4.3. P(AAm-Co-VIm) Dual-Crosslink Gel Synthesis

P(AAm-co-VIm) dual-crosslink gels were prepared by two methods: one-pot synthesis and diffusion.

4.3.1. One-Pot Synthesis

The one-pot synthesis of P(AAm-co-VIm)-M²⁺ was performed using the same procedure as the chemical gel, simply by adding extra NiCl₂ or ZnCl₂ to the solution. The NiCl₂ and ZnCl₂ concentrations were varied between 5 and 100 mmol/L. After the overnight crosslinking reaction, the obtained P(AAm-co-VIm)-M²⁺ dual-crosslink gels were used for measurements as prepared.

4.3.2. Diffusion Method

In the diffusion method, three steps were required. First, the chemical gel was prepared as described above (Section 4.2). Then, it was washed of any trace of non-reacted monomers by placing it in at least three baths of distilled water for at least 24 h. At this step, the chemical gel expanded to its equilibrium swelling in water due to the very low chemical crosslinking ratio. Finally, the swollen gel was placed in a solution of NiCl₂ or ZnCl₂ to incorporate the metal ions into the chemical gel by diffusion, forming a complex with the imidazole ligands on the polymer chains. The volume of the solution was set equal to 20 times the volume of the gel. Because the Ni²⁺ ions were sensitive to pH (precipitating at pH 7), the pH of the diffusing solution was set at 6.5 with an HCl solution before each experiment.

To investigate the effects of the physical crosslinks on the mechanical properties of the gel accurately, the dual-crosslink gels prepared by diffusion were compared at the same polymer concentration with the dual-crosslink gel and the chemical gel prepared by the one-pot synthesis, the polymer concentration of which was unchanged during the preparation. It should be noted that the complexation of the metal ions induced both deswelling (due to crosslinking) and swelling (due to the introduction of charges to the neutral chemical gel). The swelling ratio was controlled by the addition of NaCl to the system: the electrostatic interactions were screened and the gels deswelled to the same polymer concentration as that of the corresponding chemical gel. For each metal ion concentration, an optimal NaCl concentration was determined.

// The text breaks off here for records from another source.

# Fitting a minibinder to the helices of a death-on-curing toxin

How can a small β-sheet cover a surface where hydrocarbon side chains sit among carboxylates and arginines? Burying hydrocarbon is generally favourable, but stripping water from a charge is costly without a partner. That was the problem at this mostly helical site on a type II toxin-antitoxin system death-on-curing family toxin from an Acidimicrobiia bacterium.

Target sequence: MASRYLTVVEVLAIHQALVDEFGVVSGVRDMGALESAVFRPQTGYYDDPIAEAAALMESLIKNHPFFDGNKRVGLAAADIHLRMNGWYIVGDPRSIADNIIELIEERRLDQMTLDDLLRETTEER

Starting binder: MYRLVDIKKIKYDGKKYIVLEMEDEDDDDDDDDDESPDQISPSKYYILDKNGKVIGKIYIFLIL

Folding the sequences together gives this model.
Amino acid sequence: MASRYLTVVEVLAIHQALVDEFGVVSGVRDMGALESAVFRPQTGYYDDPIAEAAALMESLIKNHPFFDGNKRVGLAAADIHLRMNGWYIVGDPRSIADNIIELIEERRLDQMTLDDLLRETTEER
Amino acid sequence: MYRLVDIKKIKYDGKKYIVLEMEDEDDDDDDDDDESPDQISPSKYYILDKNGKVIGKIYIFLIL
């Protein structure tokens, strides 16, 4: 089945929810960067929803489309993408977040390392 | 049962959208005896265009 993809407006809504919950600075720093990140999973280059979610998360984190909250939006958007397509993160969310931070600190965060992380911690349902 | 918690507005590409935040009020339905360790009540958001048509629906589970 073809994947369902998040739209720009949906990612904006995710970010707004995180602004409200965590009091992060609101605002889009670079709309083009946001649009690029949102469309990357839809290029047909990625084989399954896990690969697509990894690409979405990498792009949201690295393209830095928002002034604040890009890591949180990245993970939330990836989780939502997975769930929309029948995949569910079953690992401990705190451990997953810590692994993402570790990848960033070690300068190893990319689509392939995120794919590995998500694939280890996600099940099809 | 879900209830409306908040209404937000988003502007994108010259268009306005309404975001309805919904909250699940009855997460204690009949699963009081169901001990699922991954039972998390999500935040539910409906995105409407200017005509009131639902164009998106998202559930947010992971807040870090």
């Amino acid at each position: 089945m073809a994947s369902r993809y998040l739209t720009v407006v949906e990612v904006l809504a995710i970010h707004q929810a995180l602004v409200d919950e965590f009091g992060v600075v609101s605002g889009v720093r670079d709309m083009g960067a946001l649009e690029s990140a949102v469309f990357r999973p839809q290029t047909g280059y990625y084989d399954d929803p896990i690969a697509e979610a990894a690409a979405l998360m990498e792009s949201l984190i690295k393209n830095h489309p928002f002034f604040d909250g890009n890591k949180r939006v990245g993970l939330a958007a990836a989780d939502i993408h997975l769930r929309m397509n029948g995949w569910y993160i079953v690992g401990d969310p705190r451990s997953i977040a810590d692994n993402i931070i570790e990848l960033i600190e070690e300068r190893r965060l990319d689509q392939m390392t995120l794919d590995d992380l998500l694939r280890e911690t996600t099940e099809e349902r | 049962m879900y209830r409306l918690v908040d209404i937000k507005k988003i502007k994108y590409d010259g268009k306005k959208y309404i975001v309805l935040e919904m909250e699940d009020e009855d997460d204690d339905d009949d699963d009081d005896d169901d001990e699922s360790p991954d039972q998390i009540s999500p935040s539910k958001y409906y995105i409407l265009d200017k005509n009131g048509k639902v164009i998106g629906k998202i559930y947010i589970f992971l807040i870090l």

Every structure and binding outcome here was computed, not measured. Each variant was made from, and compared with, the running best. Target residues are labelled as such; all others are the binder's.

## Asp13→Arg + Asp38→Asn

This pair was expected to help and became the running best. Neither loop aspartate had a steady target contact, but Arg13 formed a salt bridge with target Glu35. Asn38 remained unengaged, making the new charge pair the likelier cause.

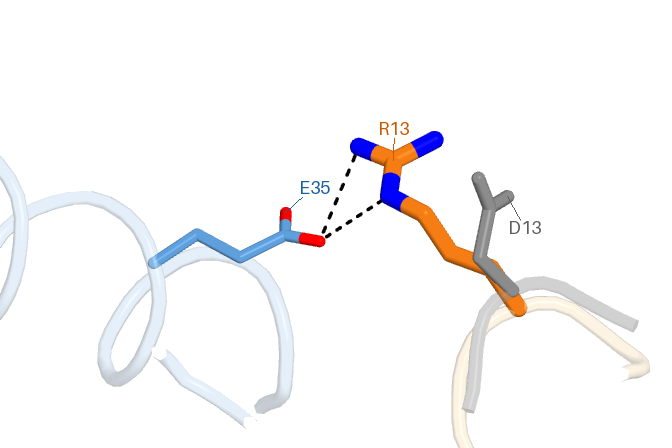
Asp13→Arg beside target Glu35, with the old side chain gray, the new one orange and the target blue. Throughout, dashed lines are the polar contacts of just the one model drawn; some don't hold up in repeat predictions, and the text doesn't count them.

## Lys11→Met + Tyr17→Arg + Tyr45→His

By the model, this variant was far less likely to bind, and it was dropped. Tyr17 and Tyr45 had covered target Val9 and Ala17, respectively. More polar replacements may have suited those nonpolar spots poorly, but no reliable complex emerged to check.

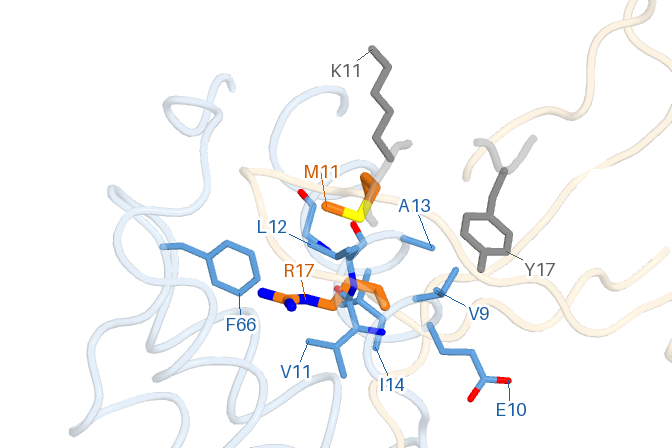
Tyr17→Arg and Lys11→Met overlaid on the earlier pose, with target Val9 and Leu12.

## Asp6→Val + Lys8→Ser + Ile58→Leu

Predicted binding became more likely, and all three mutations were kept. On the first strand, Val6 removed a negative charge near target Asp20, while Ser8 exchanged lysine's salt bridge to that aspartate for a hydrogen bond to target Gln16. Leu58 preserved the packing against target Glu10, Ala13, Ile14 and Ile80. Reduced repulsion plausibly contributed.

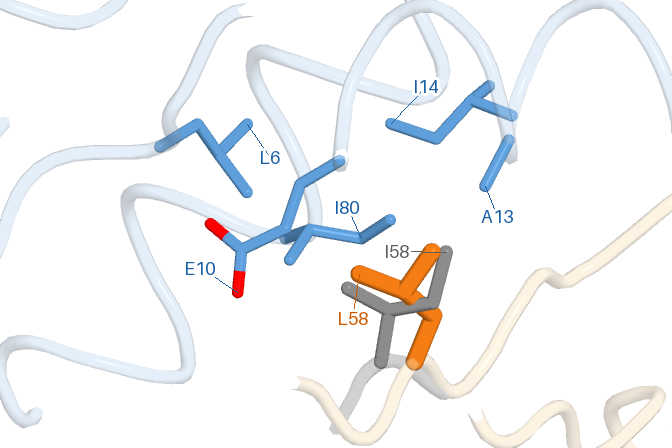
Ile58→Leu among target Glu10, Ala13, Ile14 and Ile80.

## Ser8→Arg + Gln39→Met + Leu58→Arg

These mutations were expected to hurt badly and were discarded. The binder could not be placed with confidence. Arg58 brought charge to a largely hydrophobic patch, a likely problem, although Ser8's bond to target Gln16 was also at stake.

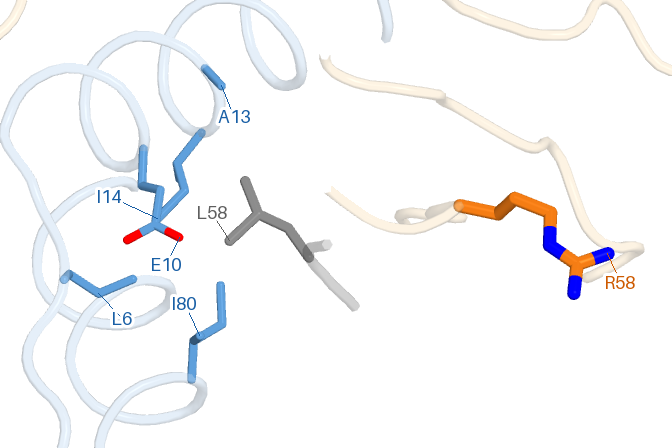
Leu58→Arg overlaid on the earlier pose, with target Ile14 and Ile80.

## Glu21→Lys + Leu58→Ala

4.4. Linear Rheology: Small Strain Shear Tests

To characterize the linear viscoelastic properties of the dual-crosslink gels, small-strain oscillatory shear measurements were performed in a parallel plates geometry with roughened surfaces (20 mm in diameter) with an ARES LS1 rheometer (TA instruments). Samples of the gels prepared in sheets were cut into a disk and placed in the parallel plate geometry for gels of both methods. The sample thickness was 1.5 mm. Frequency sweep tests with a dynamic range varying from 0.1 to 100 rad/s were carried out at 25 °C within the linear viscoelasticity regime (0.2–0.8% strain). Note that we used the parallel plate geometry since it was not possible to perform the diffusion method in the geometry due to the volume changes, but it was possible to perform rheological measurements in the geometry of gels prepared by the one-pot method.

4.5. Nonlinear Mechanics: Uniaxial Tensile Tests

The large deformation behavior of the gels was studied by a uniaxial tensile test to fracture and step-cycle loading–unloading tests on an Instron 5565 tensile tester with a 10 N load cell. Samples were rectangular in shape 5 mm wide, 1.5 mm thick, and 15 mm long (between clamps). Following a previously published procedure, we kept the samples in paraffin oil during all the tests to prevent them from drying out [7].